Tun Sie dies für jedes Protein einzeln, um den Deuteron-Einbau in jedes Peptid in Abwesenheit des interagierenden Proteins zu bestimmen, um die Wechselwirkungsoberfläche zu bestimmen, mischen Sie das Wärmeschockprotein 90 mit einem mindestens zweifachen Überschuss an STI eins, um das Gleichgewicht in den gebundenen Zustand zu verschieben, inkubiert die gewünschte Temperatur, bis die Komplexbildung im Gleichgewicht ist. Nach der Inkubation fügen Sie temperaturangepassten Deuteriumoxidpuffer hinzu, um das Probenvolumen auf 100 Mikroliter zu erhöhen, und inkubieren Sie genau für einen definierten Zeitraum. Fügen Sie dann 100 Mikroliter eiskalten Quench-Puffer hinzu und pipettieren Sie zweimal auf und ab, injizieren Sie das Protein schnell und laufen Sie wie zuvor.

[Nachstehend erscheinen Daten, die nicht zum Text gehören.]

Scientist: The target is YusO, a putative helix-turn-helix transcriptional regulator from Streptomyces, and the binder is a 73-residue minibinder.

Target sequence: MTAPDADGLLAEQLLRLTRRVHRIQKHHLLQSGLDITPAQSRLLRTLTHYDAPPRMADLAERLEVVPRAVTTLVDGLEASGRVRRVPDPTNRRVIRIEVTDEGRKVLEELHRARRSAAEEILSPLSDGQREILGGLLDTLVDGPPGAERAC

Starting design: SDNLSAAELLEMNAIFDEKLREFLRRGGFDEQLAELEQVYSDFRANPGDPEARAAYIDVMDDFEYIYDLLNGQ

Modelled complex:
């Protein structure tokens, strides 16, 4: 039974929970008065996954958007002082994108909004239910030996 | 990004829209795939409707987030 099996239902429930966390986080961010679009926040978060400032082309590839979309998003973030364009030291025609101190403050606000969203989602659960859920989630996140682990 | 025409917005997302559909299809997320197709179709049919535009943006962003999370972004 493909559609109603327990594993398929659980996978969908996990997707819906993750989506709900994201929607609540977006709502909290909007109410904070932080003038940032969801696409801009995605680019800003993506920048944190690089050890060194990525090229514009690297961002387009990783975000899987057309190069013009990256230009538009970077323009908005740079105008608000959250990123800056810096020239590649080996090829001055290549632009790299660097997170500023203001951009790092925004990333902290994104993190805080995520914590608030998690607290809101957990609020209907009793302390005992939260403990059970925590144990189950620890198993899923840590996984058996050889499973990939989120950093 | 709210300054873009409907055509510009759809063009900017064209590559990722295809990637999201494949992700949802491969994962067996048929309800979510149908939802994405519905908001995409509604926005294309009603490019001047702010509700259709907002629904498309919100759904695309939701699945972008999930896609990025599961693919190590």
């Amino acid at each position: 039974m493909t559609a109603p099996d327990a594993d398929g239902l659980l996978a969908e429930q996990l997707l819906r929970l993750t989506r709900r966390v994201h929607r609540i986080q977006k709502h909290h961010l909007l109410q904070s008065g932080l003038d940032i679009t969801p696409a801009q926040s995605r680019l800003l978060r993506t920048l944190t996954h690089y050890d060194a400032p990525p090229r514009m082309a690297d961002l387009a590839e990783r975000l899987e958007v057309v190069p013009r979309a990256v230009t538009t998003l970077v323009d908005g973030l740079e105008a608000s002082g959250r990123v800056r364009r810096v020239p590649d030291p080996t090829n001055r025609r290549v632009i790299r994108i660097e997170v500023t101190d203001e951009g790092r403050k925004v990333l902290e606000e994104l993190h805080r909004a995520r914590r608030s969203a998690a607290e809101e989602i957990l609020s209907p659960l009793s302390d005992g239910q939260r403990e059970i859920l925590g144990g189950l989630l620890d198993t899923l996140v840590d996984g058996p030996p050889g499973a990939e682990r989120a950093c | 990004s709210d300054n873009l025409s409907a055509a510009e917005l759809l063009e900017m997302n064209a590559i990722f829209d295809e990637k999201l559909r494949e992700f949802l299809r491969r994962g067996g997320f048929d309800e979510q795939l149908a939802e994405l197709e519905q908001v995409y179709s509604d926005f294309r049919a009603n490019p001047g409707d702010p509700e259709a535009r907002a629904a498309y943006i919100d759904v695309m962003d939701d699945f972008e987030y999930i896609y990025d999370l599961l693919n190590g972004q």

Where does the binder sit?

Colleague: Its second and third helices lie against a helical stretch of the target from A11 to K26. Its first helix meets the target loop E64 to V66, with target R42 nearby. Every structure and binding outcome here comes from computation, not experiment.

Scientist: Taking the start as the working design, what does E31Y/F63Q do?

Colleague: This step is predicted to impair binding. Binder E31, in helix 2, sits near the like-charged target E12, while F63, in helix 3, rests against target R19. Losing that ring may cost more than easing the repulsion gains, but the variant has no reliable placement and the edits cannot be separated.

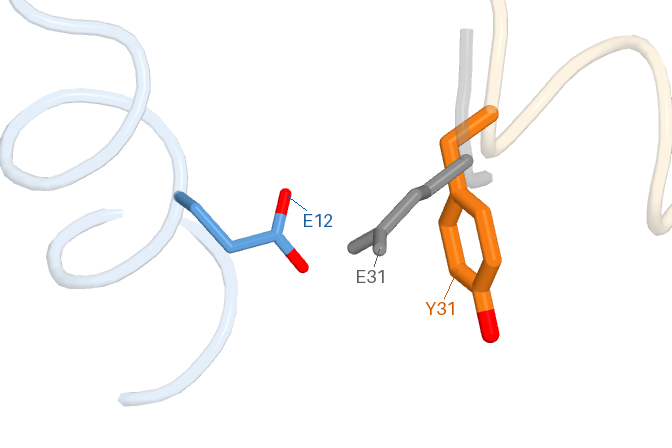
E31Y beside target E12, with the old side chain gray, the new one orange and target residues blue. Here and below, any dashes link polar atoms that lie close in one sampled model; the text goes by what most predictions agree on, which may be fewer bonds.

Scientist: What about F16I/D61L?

Analysieren Sie die gewonnenen Daten mit geeigneter Software und nutzen Sie die ermittelten Retentionszeiten, um jedes Peptid in der Analyse zu finden. Berechnen Sie die OID der Isotopenverteilung für das unveränderte Protein und für die Wasserstoffaustauschexperimente, vergleichen Sie den Einbau von Deuteros des Zielproteins allein und mit einem Überschuss an Bindungspartner. Dies kann automatisch mit kommerzieller Software oder manuell mit dem Tabellenkalkulationsprogramm M erfolgen, die direkte Proteinprotein-Interaktion zwischen HS P 90 und STI one wurde durch den Vergleich der STI one Peptidspektren in Abwesenheit und Anwesenheit von HS P 90 nach Deuteriumoxid-Markierung getestet.

Das resultierende Differenzdiagramm zeigt, dass die meisten Peptide in TPR 2 A und TPR zwei B einen starken Schutz in Gegenwart von HS P 90 zeigen, was darauf hindeutet, dass diese Regionen mit HS P 90 interagieren. Der Schutz in TPR zwei A kann leicht aus der Kristallstruktur von STY one TPR two A TPR two B im Komplex mit einem HS P 90-Peptid rationalisiert werden, das entsprechend der Anzahl der Amyloid-Protonen, die vor dem DEUTERO-Einbau geschützt sind, gefärbt ist. Ein solch eindeutiger Schutz bei Protein-Protein-Wechselwirkungen wird nicht immer beobachtet.

Der Schutz in HSP 90 in Gegenwart von STI one ist nicht so ausgeprägt und nicht so lokalisiert wie bei STI one. Alle Peptide zeigen einen leicht erhöhten Schutz vor dem Einbau von Deutero. Hier ist eine Cartoon-Darstellung der Hefe HS P 90 dargestellt, die entsprechend der Anzahl der Amli-Protonen gefärbt ist, die vor dem Einbau von Deuteronen geschützt sind, STY one stabilisiert HS P 90 global, da keine Region des Proteins mehr Flexibilität in ihrer Gegenwart zeigt.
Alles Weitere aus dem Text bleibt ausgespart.